Der Fonds hatte zuvor 187 Millionen Euro in das "Projekt Franz" von Signa nahe dem Münchner Hauptbahnhof investiert, die laut den Ermittlungen direkt als Kredit an die Tochter Signa Prime weitergeleitet worden sein sollen, obwohl mindestens 113 Millionen Euro zweckgebunden gewesen seien.
Auch bei Luxus-Immobilien offenbar getrickst
Dem "Spiegel" liegen auch Dokumente vor, wie Benko sein Leben in luxuriösen Immobilien wie der Villa N in Innsbruck sicherte. So gibt es Zweifel an seiner Darstellung, er habe die Villa samt Ausstattung nur gemietet. Laut Dokumenten nahm das Ehepaar Benko erheblichen Einfluss auf die Ausstattung.
Für die Villa gab Benko demnach 2023 rund zwei Millionen Euro aus, für ein anderes Familienhaus in Innsbruck gut eine halbe Million. Offizielle Besitzer waren Firmen der familiären Laura-Privatstiftung, in der Benkos Mutter Ingeborg Begünstigte ist. Die Stiftung vermietete die Villa N demnach samt Ausstattung an die Signa-Holding, die sie an Benko untervermietete.
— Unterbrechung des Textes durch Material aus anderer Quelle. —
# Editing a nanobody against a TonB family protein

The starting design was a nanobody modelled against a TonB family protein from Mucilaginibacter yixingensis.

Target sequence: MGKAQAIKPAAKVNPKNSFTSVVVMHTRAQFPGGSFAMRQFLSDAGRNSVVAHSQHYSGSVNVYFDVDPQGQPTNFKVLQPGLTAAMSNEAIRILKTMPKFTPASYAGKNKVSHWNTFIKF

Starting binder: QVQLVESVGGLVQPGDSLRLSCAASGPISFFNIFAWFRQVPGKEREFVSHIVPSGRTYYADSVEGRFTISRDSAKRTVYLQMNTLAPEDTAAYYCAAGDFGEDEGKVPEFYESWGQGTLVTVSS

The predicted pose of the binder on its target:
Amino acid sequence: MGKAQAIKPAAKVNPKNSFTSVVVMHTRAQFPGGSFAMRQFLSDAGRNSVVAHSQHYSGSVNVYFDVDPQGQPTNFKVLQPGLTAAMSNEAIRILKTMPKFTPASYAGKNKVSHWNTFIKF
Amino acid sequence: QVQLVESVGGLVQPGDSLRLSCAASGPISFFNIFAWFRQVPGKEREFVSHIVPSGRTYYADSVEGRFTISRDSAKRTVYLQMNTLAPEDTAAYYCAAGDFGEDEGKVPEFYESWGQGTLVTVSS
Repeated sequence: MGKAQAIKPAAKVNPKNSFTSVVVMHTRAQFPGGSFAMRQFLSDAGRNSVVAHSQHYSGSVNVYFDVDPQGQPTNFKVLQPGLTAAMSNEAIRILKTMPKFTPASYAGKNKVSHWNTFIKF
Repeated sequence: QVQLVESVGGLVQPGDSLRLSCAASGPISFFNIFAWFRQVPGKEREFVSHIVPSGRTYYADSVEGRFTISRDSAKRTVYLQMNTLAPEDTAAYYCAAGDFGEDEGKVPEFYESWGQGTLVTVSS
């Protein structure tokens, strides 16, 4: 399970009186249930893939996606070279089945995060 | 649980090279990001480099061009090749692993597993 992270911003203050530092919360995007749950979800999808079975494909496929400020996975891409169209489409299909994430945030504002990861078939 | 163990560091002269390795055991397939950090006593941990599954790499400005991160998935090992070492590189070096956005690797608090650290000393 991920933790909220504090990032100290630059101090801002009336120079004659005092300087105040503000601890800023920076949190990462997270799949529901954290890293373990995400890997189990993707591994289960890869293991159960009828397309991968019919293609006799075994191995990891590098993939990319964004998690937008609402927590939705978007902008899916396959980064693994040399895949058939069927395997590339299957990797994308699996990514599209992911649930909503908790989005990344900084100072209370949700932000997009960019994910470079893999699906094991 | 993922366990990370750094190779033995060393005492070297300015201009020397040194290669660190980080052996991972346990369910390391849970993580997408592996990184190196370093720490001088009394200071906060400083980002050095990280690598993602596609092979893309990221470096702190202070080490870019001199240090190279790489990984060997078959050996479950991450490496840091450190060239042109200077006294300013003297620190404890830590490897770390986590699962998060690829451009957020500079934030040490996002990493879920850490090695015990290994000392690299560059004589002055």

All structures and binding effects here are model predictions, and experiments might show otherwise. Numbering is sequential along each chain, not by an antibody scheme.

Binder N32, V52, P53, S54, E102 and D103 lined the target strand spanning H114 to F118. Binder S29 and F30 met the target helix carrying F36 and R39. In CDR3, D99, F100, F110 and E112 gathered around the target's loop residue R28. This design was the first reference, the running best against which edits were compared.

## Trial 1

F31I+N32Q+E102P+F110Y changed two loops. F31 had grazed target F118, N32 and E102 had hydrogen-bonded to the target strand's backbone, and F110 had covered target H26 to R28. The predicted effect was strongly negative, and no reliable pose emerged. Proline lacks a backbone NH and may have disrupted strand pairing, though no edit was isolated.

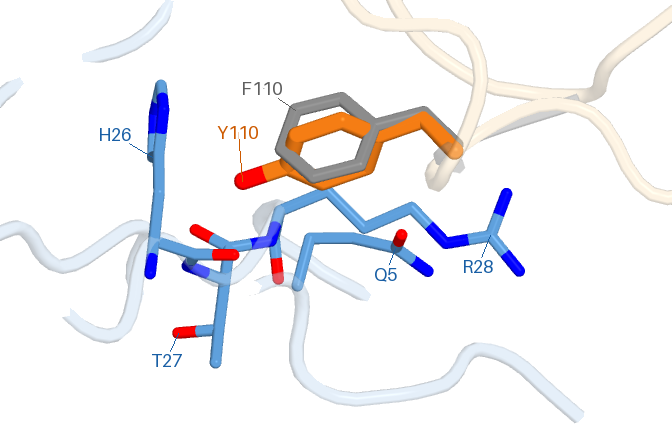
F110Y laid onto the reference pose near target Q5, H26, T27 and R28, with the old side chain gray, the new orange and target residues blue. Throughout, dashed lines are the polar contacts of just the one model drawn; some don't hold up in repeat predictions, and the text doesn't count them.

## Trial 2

Eine Darstellung, an der die Ermittler zweifeln.
Die Benkos entschieden offenbar selbst, was hineinkommen sollte. Acht Millionen Euro soll das Inventar der Villa N gekostet haben. Zum Bauherrentermin am 7. November 2020 soll René Benko mit Ehefrau den Architekten getroffen haben, wie aus den Akten hervorgeht, aus denen der "Spiegel" zitiert. Der Architekt schickte Pläne für die riesige Spa-Landschaft im Untergeschoss, der Blauen Grotte von Capri nachempfunden, mit Optionen wie hellgrauen Felsen und "more 'James Bond'" oder Arkaden "Capri Style".
Riesige Dino-Skulptur im Garten
Das Mieterpaar, so legen die Dokumente nahe, bestimmte die Muster der Marmorplatten und dachte über die Eingangstür, "an klassische Londoner TownHouses" erinnernd, nach. Es sollte ein Kino mit bis zu zehn Plätzen geben, einen Billardraum mit senfgelber Spielfläche. Eine Signa-Assistentin schrieb, für den Garten habe Benko einen Drei-Meter-T-Rex und eine 2,20-Meter-Skulptur des französischen Künstlers Philippe Pasqua gekauft.
Im August 2021, als ein Marmorlieferant die Arbeit einstellen wollte, weil Rechnungen offenstünden, schrieb Benko ihm auf Italienisch: Er sei Eigentümer der Firma, die die Villa besitze, "und Eigentümer der Signa Holding Gruppe". Er lockte, es gebe "eine Reihe Möglichkeiten für Kooperationen in Italien", so beim Hotel Palazzo Bauer in Venedig.
Erste Anklage gegen Benko
Die österreichische Wirtschafts- und Korruptionsstaatsanwaltschaft hatte am Dienstag eine erste Anklage wegen Betrugs gegen Benko erhoben. Die Justizbehörde wirft Benko vor, bei seiner Insolvenz als Einzelunternehmer Vermögenswerte zuungunsten der Gläubiger beiseitegeschafft zu haben. Konkret wirft ihm die Staatsanwaltschaft vor, dass er "unter dem Eindruck zunehmender Zahlungsschwierigkeiten und einer absehbaren Konkurseröffnung" Angehörigen noch 300.000 Euro geschenkt habe. Insgesamt belaufe sich der in diesem Verfahren festgestellte Schaden auf 660.000 Euro. Dem 48-Jährigen drohen dafür ein bis zehn Jahre Haft. Benko war im Januar festgenommen worden. Seine Signa-Holding hatte Ende 2023 Insolvenz angemeldet.
Die nun erhobene Anklage ist Teil eines umfassenden Ermittlungsverfahrens. Neben Benko stehen mehr als ein Dutzend weitere Personen im Visier der Justiz. Die Wirtschafts- und Korruptionsstaatsanwaltschaft ermittelt unter anderem wegen schweren Betrugs, Untreue, Förderungsmissbrauchs und Gläubigerbegünstigung. Der bislang ermittelte Gesamtschaden beläuft sich laut Behörde auf rund 300 Millionen Euro. Auch in Deutschland und Italien laufen Ermittlungen gegen Benko.